BEGIN
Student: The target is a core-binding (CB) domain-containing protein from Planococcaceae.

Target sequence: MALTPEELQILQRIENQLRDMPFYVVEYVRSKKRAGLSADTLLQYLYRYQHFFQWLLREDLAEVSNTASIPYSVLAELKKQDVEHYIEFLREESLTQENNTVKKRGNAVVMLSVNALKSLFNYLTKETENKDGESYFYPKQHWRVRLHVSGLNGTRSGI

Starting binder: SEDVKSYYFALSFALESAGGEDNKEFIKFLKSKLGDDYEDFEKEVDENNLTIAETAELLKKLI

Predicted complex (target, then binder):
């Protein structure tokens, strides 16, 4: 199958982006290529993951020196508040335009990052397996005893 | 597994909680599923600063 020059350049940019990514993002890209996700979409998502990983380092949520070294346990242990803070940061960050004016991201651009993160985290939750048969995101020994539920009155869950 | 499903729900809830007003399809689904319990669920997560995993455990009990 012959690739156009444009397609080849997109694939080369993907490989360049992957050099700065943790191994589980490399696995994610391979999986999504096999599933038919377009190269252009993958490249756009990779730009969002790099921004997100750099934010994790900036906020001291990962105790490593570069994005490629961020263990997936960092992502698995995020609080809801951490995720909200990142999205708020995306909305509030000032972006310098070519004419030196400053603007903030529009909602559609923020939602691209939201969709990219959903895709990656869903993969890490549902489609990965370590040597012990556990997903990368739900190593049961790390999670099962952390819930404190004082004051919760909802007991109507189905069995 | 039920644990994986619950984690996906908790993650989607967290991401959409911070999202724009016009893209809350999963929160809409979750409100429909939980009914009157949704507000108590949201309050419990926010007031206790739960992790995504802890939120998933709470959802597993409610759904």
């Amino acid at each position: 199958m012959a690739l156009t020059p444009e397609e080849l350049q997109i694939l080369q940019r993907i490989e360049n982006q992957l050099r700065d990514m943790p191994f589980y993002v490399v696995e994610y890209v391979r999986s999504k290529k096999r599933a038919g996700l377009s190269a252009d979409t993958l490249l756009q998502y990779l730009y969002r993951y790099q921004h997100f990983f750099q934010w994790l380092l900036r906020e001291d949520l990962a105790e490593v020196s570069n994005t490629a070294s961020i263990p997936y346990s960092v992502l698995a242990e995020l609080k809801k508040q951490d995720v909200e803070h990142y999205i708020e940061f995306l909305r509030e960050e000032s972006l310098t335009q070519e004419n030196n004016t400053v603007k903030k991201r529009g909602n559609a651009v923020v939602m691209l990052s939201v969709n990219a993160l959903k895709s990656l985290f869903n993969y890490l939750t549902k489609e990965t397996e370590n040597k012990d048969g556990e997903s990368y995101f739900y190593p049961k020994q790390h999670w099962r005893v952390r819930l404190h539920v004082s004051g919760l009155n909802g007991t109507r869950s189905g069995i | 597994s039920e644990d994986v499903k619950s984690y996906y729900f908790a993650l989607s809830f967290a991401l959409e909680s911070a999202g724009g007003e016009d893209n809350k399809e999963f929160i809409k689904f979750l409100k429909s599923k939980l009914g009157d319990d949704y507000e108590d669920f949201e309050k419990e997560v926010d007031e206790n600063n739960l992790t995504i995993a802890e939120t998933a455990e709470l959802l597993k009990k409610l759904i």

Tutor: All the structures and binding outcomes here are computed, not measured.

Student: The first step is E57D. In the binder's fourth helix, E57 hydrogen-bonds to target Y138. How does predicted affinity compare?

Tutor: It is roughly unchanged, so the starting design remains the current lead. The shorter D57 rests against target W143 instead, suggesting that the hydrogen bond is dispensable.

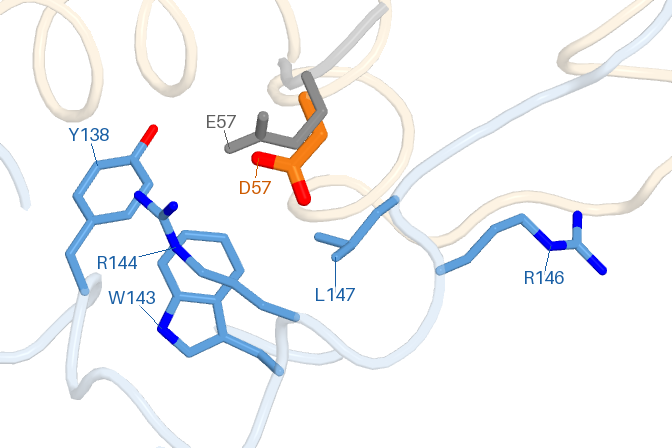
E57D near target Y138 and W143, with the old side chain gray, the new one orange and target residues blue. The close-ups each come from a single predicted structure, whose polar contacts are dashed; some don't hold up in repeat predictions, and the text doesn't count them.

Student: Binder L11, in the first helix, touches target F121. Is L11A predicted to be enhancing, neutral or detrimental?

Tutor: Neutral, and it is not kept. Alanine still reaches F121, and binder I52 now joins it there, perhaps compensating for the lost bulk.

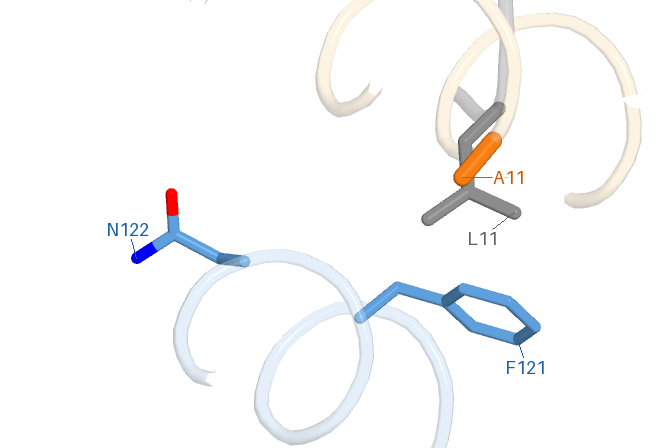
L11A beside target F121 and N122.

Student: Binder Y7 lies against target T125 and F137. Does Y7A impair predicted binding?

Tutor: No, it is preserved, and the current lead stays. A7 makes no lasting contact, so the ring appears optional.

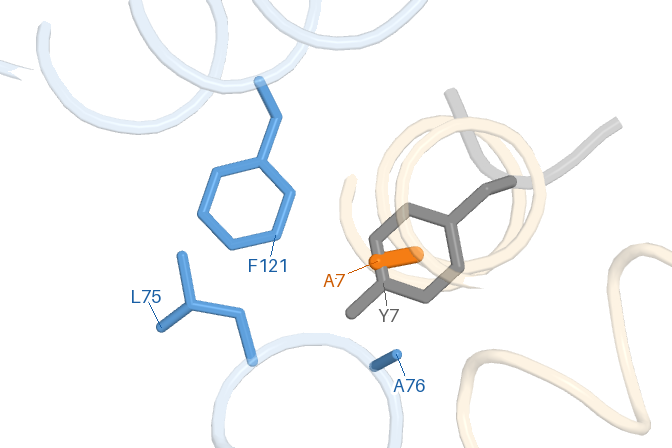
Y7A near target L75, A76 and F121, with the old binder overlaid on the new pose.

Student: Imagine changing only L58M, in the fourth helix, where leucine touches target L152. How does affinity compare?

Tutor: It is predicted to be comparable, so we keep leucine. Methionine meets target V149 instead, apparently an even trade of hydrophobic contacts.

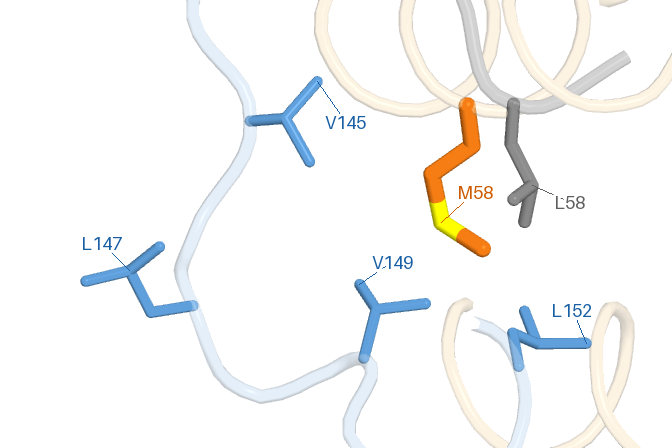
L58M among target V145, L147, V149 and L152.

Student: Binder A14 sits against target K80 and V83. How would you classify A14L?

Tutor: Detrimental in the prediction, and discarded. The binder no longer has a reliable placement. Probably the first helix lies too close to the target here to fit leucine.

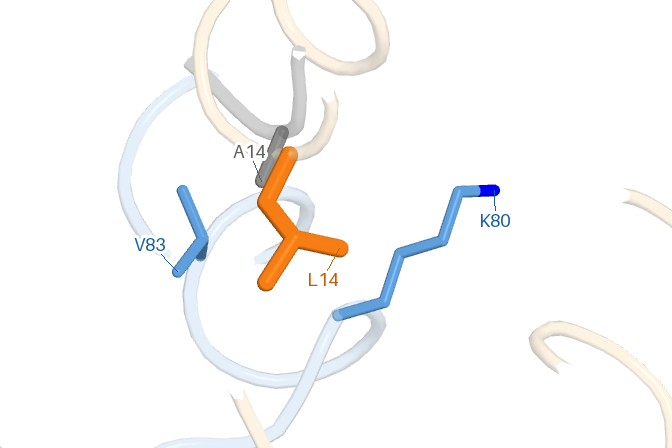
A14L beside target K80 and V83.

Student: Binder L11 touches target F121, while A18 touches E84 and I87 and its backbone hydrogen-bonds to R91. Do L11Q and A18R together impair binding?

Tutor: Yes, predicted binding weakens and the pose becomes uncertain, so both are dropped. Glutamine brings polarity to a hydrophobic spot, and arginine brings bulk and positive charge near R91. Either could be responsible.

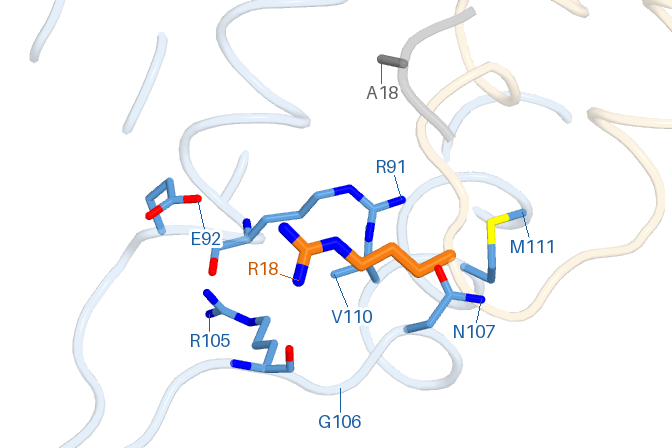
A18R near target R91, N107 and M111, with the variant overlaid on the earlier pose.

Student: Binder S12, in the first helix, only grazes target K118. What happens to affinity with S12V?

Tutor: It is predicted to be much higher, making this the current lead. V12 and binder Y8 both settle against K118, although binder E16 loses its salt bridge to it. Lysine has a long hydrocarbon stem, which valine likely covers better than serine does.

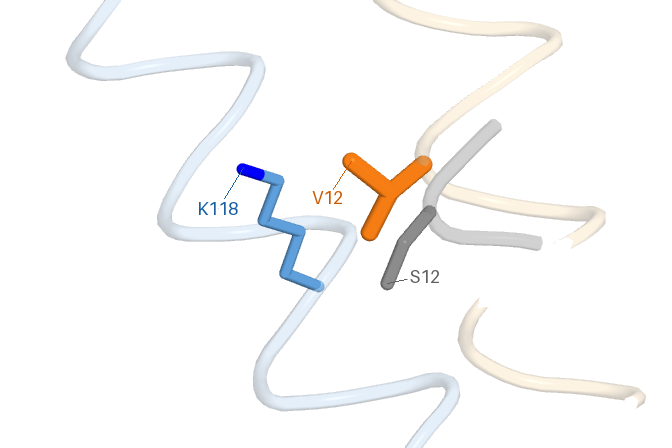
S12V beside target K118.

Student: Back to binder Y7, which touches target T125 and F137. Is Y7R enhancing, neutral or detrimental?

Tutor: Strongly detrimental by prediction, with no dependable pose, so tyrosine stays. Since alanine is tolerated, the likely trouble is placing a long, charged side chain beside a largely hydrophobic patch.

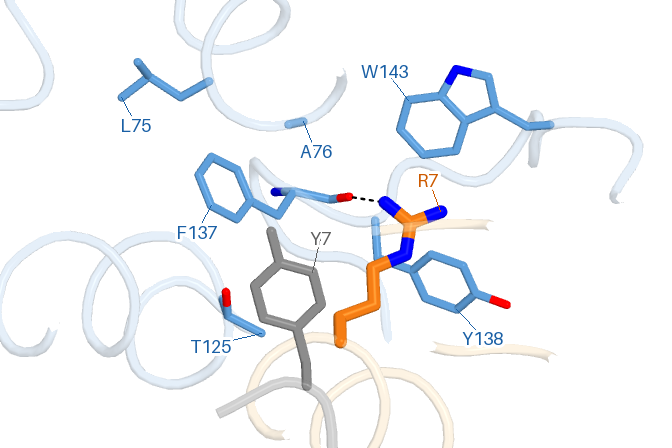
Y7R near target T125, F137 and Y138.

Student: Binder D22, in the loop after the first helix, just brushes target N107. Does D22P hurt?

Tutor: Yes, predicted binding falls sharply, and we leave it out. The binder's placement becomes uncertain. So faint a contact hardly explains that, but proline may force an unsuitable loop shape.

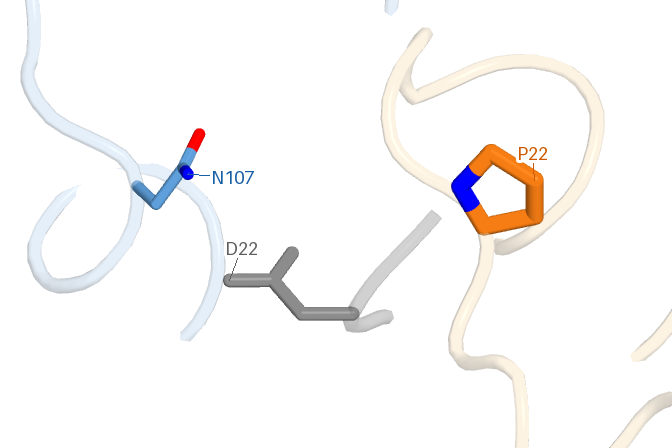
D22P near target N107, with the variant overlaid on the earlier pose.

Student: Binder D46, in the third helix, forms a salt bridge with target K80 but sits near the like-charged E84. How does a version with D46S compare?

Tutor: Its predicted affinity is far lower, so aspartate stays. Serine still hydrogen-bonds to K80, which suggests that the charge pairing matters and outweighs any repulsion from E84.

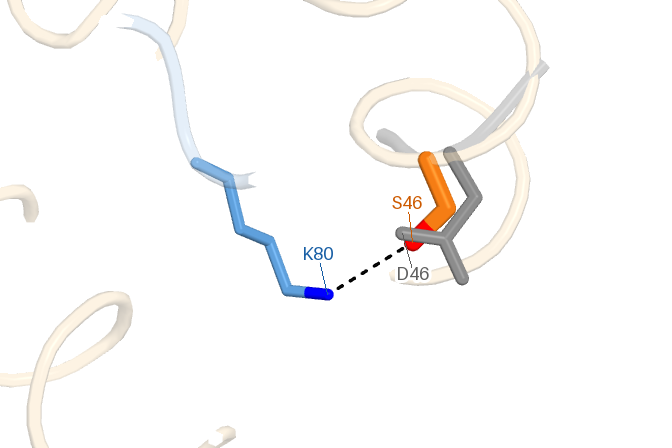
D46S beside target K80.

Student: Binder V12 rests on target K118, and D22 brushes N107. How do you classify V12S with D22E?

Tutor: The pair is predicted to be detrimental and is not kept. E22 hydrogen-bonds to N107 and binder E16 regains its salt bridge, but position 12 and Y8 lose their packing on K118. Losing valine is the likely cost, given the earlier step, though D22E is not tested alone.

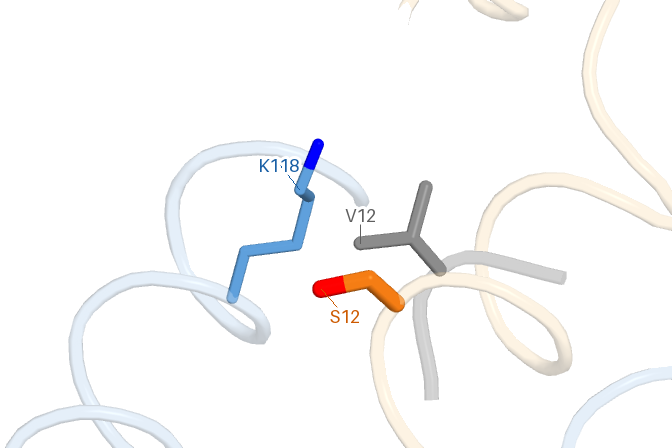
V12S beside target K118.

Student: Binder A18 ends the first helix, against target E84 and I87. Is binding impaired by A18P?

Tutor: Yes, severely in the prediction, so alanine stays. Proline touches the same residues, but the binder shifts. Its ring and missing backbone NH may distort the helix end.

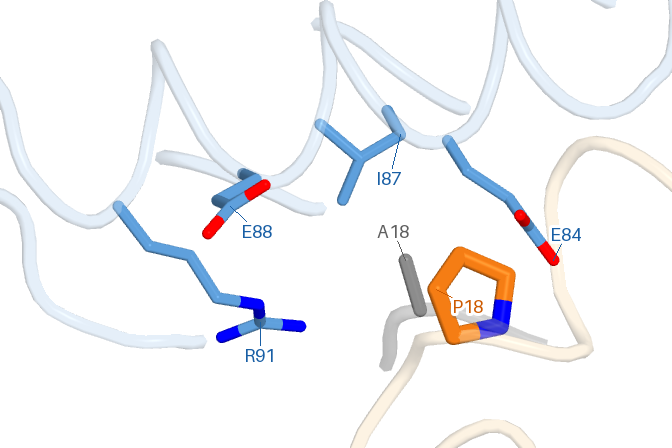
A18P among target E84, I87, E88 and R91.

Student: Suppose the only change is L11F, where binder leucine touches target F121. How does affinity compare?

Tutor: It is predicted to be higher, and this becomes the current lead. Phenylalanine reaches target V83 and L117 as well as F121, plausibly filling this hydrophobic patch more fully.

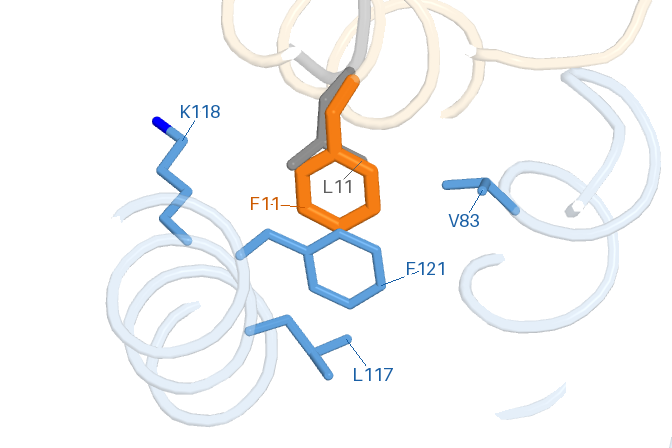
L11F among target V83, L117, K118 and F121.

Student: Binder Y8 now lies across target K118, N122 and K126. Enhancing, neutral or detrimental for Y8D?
END
#### TASK GOAL
Retype the first line of the entries and every line after it, please, through the line that contains "Predicted complex (target, then". Add nothing.

#### FINAL ANSWER
Student: The target is a core-binding (CB) domain-containing protein from Planococcaceae.

Target sequence: MALTPEELQILQRIENQLRDMPFYVVEYVRSKKRAGLSADTLLQYLYRYQHFFQWLLREDLAEVSNTASIPYSVLAELKKQDVEHYIEFLREESLTQENNTVKKRGNAVVMLSVNALKSLFNYLTKETENKDGESYFYPKQHWRVRLHVSGLNGTRSGI

Starting binder: SEDVKSYYFALSFALESAGGEDNKEFIKFLKSKLGDDYEDFEKEVDENNLTIAETAELLKKLI

Predicted complex (target, then binder):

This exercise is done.